The initial setup was one of the easiest appliances I've ever installed in the network. It took two weeks to get the solution completely up and running and configured. The solution has monitor mode where you install it, you put it in route, but you don't turn it on, just let it run and watch the logs. You can write your rules based on what those logs are, and then slowly start turning it on for certain events.
The implementation was done in-house with the assistance of the solution's support over the phone.
The solution has allowed our business to almost double year over year in the voice-over IP area because it greatly helps with our customer retention. It blocks what should not make it to our back end servers and allowing only the needed customer traffic. It provides great security rules for hacking attempts.
The solution requires an annual support license that includes software upgrades and support. Compared to other devices in our network, the solution is quite affordable.
We looked at several other firewalls with supposed WAF functionality in them, but they all wanted you to write your own Microsoft/Metaswitch rules.
I give the solution a ten out of ten.
Our organization purchased the enterprise R20 set up and we are currently using version 8.4.3. of the solution.
We have two telephone switches, one in New York and one in LA, the Loadbalancer.org devices in the Enterprise R2 solution are on Dell N240s in our data centers.
The other feature that I like about the solution is the graphing for network bandwidth and system load averages that are right on your front screen.
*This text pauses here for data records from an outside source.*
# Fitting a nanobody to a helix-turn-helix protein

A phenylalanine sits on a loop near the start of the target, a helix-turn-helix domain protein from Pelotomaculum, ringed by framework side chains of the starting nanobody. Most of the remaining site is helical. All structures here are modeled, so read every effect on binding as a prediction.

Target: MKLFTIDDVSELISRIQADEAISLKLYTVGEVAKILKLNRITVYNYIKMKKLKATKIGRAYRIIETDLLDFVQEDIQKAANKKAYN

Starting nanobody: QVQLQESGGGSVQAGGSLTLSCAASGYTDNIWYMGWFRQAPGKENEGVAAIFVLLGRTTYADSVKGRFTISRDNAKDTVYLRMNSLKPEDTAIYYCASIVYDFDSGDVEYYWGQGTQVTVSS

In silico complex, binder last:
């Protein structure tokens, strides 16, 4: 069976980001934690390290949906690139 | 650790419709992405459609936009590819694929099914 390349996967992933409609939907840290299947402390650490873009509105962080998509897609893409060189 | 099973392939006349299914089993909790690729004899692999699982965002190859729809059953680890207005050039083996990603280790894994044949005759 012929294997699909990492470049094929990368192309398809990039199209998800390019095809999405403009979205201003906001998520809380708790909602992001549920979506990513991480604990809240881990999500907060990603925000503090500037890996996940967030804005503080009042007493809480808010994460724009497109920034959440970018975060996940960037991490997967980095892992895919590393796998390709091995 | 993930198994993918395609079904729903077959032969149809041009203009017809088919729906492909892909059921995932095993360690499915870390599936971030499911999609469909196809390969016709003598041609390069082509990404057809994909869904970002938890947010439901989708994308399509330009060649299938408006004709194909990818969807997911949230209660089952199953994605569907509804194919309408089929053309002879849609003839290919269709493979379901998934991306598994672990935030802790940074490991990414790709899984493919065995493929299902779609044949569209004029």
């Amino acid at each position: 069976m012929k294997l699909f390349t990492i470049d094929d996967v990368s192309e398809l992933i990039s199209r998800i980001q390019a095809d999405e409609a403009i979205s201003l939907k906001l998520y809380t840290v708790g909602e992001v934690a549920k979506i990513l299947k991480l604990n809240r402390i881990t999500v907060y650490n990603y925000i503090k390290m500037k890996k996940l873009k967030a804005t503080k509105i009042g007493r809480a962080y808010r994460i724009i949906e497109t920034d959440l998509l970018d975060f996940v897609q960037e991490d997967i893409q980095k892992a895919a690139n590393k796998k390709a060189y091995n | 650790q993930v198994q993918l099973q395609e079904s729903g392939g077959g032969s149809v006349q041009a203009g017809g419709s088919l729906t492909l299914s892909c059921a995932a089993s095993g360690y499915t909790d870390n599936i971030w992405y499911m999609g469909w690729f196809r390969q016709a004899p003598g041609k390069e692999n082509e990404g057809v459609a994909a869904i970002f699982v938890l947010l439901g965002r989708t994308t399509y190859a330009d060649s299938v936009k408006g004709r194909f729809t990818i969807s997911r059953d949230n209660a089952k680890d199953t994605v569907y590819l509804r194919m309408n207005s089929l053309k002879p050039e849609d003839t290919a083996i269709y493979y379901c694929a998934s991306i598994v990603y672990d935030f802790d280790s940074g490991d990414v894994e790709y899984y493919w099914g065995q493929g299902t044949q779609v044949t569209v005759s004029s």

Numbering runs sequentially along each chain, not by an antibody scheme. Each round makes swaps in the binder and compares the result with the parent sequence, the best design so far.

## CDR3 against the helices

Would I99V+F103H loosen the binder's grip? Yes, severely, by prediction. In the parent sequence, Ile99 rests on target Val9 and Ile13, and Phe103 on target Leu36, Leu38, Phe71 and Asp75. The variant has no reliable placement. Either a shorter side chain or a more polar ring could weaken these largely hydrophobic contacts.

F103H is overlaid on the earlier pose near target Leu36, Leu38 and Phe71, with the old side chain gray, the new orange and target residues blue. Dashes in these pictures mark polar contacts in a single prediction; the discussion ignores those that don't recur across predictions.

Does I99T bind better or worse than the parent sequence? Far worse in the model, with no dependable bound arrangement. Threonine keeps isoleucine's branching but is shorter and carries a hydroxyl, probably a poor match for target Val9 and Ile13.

You can see when somebody's attacking you. Throw that picture up on a screen in your NOC, and then you can see how your domains are doing. When there's a sudden spike from normal traffic, say five megabytes, and now all of a sudden it hits 50 megabytes, you know there's something going on. Look at the WAF logs.
Regarding stability, the box has been up for three years. They are deployed in an N+1. We had a router crash, on the underlying router of the network. We had an instance where the default router crashed and it was brought back up and the Loadbalancer itself did a switchover to the other device and became active. It was stable for over a year after that. Overall the solution is very stable, with no crash problems.
We're not running a huge load through it. For example, our system load of the N240 box is probably less than 2%. It's not pushing a lot. The amount of traffic we are pulling through is maybe at peak times for SIP provisioning servers for phones, maybe 10 megabytes. We run roughly 20,000 phone lines and customer portals through the WAF. It's not a heavy load, but they've been very consistent, with no crashes, and good support. I find their support contracts in this industry reasonable.
When you purchase this solution you get the extra firewall, you get the HAProxy control, you get the WAF rules, and you get a Loadbalancer functionality if you ever need it.
The solution requires on average one person for one hour a day to maintain.
I recommend learning how to write your own rules to match your deployment after starting with the standard delivered set. Customization is easy! Know what is good on your system and what's bad on your own system when you see these Internet requests coming in. For an enterprise, you could use this device to lock down any unwanted entry to your network to make yourself truly private. If you know the IP addresses of your sites, you can tell this device, "Don't let anything else through." Have some dedicated personnel monitoring it at first for two to three weeks in order to get the rules correct, the way you want to improve, or control your network traffic. Then turn on the blocking. After that, do your daily monitoring for about an hour a day to see if anything needs to be modified.